3. Yargıtay İçtihadı Birleştirme Büyük Genel Kurulunun, 16.05.1956 tarihli ve 1954/1 Esas, 1956/7 Karar sayılı kararı ile “... Usûlü dairesinde istimlak muamelesine tevessül edilmeksizin gayrimenkulü yola kalbedilen şahsın, gayrimenkulünün bedelinin tahsiline ilişkin olarak, gayrimenkulünü yola kalbeden hükmü şahsiyeti aleyhine açacağı bedel davasında müruruzamanın mevzuubahis olamayacağına ve bu itibarla da, hadisede Borçlar Kanunu'nun 66. maddesinin tatbik kabiliyeti bulunmadığına ...” karar verilmiştir.

4. 2942 sayılı Kamulaştırma Kanunu'nun (2942 sayılı Kanun) 11 inci ve 12 nci maddeleri.

3. Değerlendirme

1. Bölge Adliye Mahkemelerinin nihai kararlarının bozulması 6100 sayılı Kanun’un 371 inci maddesi ile 369 uncu maddesinin birinci fıkrasında yer alan sebeplerden birinin varlığı hâlinde mümkündür.
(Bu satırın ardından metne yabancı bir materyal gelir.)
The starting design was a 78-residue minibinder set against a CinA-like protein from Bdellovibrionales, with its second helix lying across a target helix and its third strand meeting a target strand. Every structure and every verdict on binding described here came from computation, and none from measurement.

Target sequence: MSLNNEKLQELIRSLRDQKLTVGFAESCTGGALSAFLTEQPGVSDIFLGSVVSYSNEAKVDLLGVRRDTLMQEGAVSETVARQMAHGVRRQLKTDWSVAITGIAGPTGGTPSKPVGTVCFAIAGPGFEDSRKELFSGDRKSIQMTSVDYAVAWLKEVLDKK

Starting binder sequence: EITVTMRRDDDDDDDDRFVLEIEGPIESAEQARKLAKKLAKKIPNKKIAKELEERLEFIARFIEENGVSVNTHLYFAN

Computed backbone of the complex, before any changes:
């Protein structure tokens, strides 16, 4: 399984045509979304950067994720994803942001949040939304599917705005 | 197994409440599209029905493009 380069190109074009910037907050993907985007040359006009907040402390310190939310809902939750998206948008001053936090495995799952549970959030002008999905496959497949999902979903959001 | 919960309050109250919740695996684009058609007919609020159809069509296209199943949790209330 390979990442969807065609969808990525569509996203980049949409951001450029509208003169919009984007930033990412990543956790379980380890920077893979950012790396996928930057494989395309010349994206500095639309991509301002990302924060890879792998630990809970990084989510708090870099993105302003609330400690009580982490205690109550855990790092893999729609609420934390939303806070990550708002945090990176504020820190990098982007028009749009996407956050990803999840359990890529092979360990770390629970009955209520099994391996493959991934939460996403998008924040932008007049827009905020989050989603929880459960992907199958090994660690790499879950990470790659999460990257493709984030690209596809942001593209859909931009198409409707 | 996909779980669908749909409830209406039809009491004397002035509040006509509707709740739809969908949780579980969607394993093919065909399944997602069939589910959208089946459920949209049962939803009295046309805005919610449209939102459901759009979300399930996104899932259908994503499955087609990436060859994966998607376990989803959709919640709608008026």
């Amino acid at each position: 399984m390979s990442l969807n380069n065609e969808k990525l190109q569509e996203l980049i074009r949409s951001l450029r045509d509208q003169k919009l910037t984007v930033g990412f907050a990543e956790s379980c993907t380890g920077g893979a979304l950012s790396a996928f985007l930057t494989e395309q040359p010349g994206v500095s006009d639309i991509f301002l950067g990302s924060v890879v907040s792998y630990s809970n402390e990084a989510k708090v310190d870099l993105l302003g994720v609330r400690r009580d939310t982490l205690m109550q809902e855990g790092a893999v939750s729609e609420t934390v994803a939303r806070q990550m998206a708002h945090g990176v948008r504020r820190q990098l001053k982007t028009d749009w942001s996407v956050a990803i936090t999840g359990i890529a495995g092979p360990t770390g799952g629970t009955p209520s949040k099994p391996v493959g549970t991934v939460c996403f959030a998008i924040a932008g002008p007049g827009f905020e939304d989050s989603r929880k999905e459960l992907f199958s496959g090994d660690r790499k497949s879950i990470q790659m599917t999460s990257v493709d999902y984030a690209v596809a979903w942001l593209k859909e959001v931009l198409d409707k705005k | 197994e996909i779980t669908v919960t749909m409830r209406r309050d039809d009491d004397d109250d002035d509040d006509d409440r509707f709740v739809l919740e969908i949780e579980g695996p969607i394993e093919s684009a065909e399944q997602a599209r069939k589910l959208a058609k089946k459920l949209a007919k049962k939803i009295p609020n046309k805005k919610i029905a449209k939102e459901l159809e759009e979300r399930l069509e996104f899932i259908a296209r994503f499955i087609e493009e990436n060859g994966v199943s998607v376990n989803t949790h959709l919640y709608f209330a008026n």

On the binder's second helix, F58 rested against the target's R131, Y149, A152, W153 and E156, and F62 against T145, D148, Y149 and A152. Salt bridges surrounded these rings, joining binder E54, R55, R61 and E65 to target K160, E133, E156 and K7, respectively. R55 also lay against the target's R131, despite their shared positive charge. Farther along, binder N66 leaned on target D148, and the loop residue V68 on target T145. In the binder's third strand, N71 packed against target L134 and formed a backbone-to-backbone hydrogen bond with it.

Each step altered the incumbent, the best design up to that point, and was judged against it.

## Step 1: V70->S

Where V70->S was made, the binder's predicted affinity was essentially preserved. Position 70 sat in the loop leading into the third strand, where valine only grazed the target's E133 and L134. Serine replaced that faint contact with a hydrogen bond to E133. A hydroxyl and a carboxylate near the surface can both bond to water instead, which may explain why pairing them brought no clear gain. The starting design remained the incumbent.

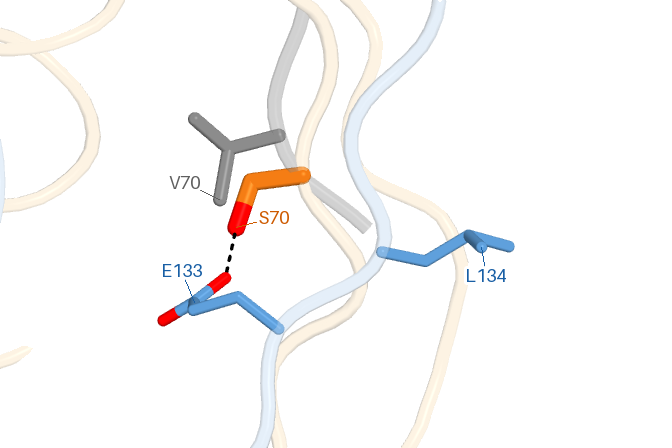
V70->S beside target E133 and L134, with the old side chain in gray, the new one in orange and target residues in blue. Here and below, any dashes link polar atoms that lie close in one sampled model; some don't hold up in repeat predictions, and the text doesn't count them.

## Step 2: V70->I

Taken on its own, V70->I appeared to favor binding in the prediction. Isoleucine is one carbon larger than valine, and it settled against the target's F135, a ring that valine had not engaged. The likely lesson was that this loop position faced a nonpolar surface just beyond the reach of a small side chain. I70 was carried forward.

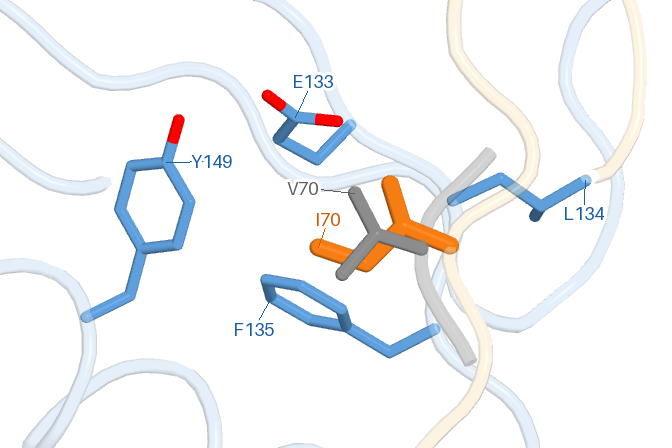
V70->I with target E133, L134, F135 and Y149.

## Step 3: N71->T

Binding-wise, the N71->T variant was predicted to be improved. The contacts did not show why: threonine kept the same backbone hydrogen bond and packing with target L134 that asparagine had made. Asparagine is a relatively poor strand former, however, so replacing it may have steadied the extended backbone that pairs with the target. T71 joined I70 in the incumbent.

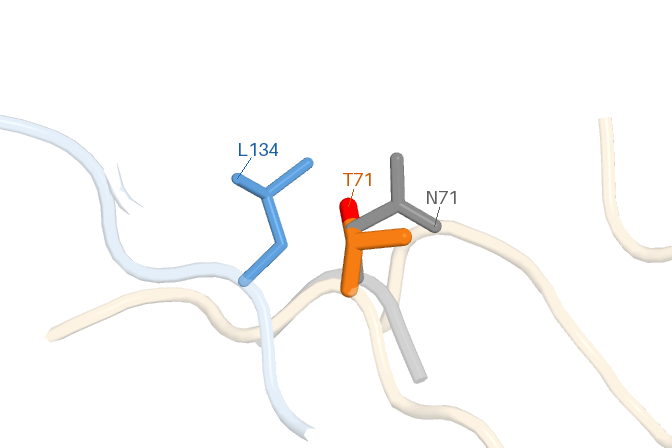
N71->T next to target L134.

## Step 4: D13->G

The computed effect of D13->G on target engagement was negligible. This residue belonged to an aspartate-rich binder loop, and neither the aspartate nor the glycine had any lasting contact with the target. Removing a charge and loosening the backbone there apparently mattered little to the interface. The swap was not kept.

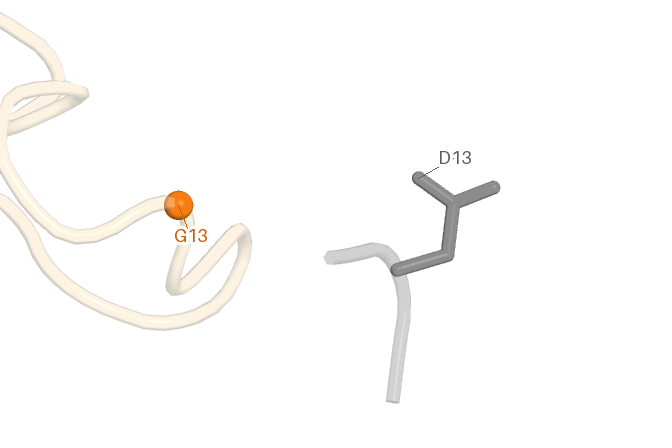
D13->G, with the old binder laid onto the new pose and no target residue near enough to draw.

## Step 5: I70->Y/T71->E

2. Dava konusu taşınmaza 2942 sayılı Kanun'un 11 inci maddesinin birinci fıkrasının (g) bendi uyarınca emsalin üstün ve eksik yönleri belirlenip kıyaslaması yapılarak değer biçilmesi yerindedir.
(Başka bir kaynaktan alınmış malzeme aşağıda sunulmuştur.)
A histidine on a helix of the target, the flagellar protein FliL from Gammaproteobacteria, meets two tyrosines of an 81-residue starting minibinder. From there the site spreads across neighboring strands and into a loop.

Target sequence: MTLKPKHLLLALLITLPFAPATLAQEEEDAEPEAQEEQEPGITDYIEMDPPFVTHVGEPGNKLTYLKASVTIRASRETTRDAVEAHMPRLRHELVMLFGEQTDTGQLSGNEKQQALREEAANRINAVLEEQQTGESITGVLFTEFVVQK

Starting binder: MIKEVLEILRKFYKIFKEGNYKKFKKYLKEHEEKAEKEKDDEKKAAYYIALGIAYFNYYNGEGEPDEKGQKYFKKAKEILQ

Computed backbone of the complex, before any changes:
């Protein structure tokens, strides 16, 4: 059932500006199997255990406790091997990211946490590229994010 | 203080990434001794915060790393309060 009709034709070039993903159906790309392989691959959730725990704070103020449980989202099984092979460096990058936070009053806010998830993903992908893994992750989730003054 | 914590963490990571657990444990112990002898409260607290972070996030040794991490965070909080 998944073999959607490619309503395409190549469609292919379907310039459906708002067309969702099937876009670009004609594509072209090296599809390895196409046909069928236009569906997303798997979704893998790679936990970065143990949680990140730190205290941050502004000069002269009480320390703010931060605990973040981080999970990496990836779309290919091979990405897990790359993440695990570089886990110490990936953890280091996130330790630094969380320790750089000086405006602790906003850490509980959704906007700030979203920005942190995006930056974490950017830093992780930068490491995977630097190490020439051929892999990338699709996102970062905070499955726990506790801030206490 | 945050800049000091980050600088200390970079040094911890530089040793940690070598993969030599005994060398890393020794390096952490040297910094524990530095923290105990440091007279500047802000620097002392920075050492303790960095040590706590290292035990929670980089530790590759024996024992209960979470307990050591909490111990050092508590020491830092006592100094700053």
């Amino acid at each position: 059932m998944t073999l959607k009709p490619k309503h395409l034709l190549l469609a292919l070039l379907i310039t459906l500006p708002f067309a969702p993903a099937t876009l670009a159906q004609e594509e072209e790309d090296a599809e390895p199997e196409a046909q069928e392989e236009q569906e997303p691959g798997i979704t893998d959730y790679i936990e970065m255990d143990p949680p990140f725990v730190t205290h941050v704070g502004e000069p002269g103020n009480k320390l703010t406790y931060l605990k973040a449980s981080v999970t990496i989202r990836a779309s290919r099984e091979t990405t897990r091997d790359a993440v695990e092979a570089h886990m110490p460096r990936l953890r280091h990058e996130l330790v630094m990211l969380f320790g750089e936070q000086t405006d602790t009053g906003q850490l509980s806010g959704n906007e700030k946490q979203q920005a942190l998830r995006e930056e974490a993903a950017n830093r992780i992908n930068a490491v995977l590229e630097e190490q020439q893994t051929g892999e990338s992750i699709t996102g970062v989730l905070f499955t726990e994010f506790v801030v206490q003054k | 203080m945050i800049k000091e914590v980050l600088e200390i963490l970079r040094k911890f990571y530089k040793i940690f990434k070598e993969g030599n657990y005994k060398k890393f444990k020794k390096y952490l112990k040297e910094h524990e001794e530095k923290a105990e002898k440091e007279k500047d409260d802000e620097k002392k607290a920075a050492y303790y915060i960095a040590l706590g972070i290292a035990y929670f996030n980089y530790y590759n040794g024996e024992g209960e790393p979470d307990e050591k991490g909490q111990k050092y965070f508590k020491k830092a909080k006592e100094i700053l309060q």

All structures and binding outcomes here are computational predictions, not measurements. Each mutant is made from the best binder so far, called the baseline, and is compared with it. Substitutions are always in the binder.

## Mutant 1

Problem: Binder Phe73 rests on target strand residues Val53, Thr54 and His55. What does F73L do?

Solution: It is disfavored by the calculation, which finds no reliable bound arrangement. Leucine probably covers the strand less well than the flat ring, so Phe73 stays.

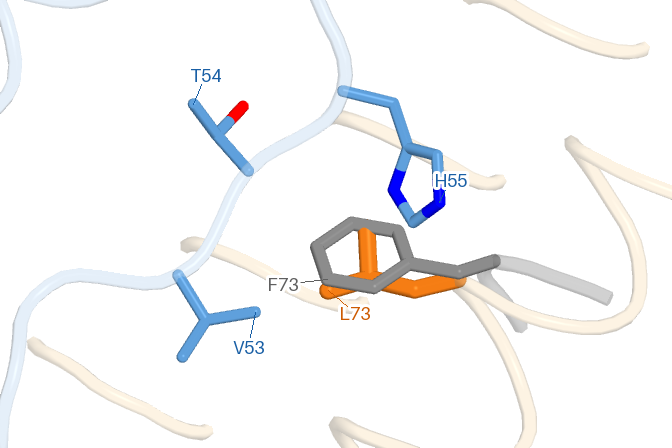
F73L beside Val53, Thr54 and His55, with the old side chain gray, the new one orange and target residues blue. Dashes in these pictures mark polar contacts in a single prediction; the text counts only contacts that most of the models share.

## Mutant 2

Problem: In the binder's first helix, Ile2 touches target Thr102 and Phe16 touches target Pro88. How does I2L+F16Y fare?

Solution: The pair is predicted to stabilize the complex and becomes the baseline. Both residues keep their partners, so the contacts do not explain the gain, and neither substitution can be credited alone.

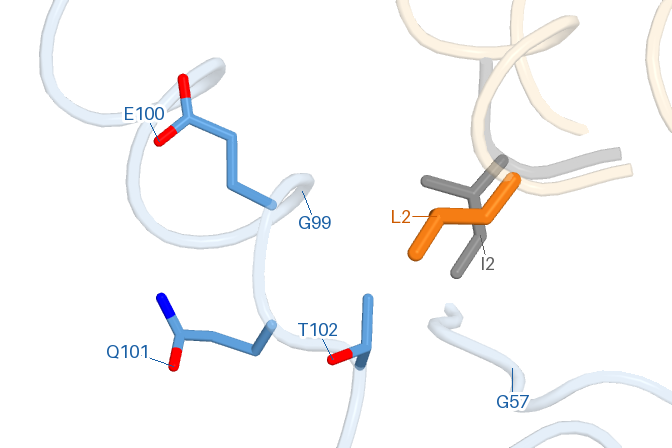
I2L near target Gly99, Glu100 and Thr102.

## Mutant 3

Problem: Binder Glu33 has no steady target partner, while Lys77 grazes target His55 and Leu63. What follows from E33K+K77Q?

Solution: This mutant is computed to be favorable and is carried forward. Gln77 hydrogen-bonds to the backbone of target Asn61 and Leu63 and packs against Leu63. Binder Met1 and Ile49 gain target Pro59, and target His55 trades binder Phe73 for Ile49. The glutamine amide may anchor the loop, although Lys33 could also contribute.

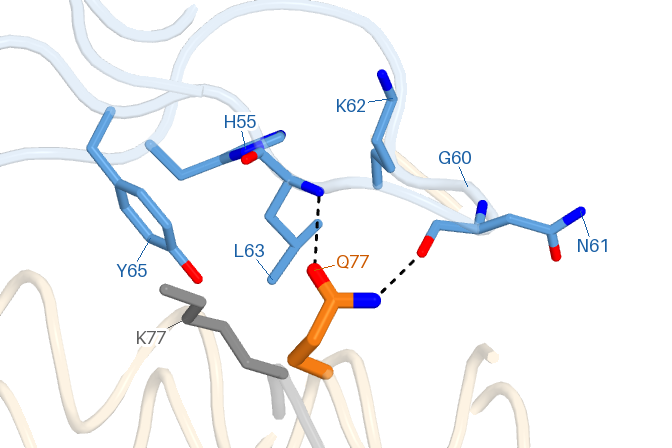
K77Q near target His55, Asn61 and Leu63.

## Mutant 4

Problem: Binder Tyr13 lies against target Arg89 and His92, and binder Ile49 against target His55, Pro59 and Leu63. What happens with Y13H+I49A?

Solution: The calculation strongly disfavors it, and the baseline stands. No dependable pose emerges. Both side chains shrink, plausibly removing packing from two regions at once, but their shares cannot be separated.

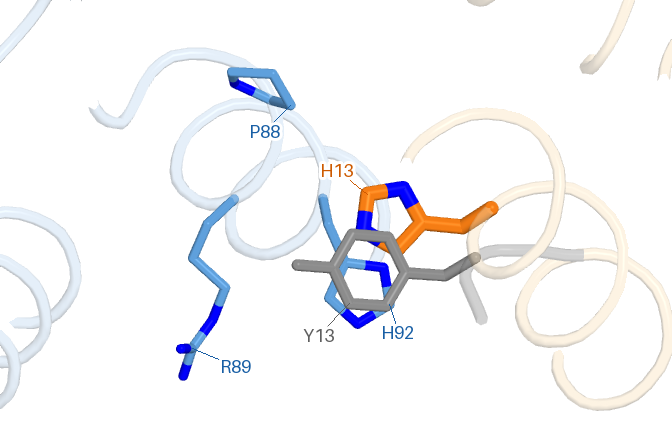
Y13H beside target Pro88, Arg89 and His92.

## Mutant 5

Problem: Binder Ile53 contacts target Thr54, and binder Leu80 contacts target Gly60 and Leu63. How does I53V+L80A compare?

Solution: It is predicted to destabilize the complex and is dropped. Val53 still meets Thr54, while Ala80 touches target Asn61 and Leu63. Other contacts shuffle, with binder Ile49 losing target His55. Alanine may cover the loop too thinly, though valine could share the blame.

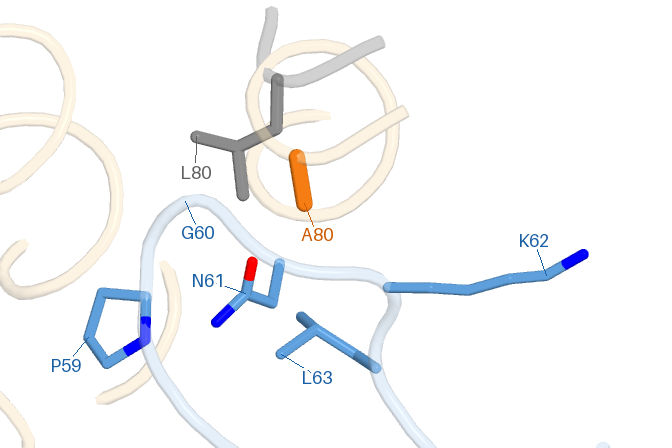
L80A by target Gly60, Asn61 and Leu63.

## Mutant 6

3. Temyizen incelenen karar, tarafların karşılıklı iddia ve savunmalarına, dayandıkları belgelere, uyuşmazlığa uygulanması gereken hukuk kuralları ile hukukî ilişkinin nitelendirilmesine, dava şartlarına, yargılama ve ispat kuralları ile kararda belirtilen gerekçelere göre usul ve kanuna uygun olup, temyiz dilekçesinde ileri sürülen nedenler kararın bozulmasını gerektirecek nitelikte görülmemiştir.

VI. KARAR

Açıklanan sebeplerle;

Davalı idare vekilinin yerinde görülmeyen tüm temyiz itirazlarının reddiyle usul ve kanuna uygun Bölge Adliye Mahkemesi kararının 6100 sayılı Kanun’un 370 inci maddesinin birinci fıkrası uyarınca ONANMASINA,

Davalı idare harçtan muaf olduğundan harç alınmasına yer olmadığına,

Dosyanın İlk Derece Mahkemesine, kararın bir örneğinin Bölge Adliye Mahkemesine gönderilmesine,

16.05.2024 tarihinde oy birliğiyle karar verildi.